The "Mersenne twister" is a PRNG algorithm that was developed by two Japanese researchers in the late 1990s that seems to fit this bill rather well. The basic idea is the same as the linear recurrence generators we already mentioned, except that instead of integers mod *m*, each array element and each output is an entire *matrix* of numbers modulo 2. The "twist" part is that each output is also multiplied by some fixed matrix (the twist matrix) at the end, to add in another level of scrambling.

The result of this algorithm is a PRNG with an extremely high period that is also very fast to compute. The only downside is that, in order to achieve the high period, the size of the *state* is also relatively large, which means a large amount of seed information is required to start the generator. In most implementations, a separate PRNG (such as a mixed LCG) is used just to generate the seed values, and then the Mersenne twister is run off of that.
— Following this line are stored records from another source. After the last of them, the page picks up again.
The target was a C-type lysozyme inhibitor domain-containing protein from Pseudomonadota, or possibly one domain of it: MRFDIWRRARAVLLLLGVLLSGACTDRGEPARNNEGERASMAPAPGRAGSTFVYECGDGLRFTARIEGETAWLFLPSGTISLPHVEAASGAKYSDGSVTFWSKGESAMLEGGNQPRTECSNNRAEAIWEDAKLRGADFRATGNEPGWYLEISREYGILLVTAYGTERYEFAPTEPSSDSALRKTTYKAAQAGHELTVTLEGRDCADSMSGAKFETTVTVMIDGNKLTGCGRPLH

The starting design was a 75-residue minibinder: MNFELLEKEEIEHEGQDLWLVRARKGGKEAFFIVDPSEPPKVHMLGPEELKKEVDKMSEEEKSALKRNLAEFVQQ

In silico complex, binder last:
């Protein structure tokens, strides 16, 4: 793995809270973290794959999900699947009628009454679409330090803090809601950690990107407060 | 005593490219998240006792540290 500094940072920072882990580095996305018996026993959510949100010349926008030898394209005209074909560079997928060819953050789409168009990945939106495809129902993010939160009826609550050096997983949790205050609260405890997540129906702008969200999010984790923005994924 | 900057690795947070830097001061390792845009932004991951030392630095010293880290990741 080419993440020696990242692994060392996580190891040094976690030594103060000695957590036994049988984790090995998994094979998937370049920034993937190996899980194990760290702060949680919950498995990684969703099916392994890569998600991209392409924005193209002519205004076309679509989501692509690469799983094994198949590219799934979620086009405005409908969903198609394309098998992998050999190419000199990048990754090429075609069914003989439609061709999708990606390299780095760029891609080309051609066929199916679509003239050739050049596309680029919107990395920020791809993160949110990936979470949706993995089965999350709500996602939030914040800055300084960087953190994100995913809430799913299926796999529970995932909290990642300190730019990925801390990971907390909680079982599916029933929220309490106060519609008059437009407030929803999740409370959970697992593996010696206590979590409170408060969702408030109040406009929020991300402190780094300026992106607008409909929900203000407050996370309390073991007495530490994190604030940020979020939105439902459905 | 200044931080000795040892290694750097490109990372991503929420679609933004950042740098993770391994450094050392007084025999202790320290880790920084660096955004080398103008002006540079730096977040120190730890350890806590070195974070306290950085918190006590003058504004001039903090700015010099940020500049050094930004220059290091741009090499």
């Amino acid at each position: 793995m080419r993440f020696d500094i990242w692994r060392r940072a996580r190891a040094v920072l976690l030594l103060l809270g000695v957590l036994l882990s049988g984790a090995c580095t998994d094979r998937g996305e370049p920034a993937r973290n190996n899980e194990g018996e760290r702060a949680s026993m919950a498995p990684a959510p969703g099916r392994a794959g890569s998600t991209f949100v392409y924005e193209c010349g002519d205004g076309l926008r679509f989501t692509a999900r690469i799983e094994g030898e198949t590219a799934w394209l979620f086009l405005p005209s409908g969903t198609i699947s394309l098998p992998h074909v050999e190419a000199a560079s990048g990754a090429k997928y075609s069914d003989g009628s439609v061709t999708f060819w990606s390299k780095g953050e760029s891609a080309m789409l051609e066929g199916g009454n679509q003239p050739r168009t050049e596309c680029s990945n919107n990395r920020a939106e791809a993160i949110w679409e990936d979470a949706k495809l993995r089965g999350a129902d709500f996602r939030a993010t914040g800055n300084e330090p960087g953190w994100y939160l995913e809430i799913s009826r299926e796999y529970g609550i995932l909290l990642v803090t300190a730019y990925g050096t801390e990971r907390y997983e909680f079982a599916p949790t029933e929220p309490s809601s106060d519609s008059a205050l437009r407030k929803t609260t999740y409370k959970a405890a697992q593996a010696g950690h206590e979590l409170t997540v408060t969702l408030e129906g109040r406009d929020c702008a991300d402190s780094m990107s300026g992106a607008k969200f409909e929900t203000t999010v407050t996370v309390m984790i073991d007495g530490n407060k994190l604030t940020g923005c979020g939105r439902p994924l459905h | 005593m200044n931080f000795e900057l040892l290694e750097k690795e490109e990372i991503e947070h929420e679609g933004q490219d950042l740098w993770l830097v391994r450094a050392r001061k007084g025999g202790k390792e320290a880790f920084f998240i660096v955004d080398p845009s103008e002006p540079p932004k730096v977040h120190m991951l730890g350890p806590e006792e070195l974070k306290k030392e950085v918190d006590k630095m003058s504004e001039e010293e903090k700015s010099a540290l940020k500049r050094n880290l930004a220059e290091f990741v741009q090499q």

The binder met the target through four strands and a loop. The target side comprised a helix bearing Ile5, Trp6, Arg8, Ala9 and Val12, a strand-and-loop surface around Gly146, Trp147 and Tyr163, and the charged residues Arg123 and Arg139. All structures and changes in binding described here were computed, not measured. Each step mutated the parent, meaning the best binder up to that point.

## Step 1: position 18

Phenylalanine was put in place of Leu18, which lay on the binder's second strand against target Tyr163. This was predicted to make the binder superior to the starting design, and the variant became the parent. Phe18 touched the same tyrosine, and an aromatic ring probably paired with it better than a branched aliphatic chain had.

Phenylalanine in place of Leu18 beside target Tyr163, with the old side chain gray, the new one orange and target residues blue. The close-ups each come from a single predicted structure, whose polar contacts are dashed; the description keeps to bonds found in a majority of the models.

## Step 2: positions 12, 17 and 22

The creators of this algorithm actually maintain a website here with many more details and even links to a few popular implementations.

Finally, it must be mentioned that **none of these PRNGs should be used to generate keys for cryptography**. It's not that they're not good sources of random-like numbers, just that they might be somewhat predictable if an attacker can, for example, see many of the previously-computed random outputs. Cryptographically-secure PRNGs are an entirely different topic that we'll touch on later in the class.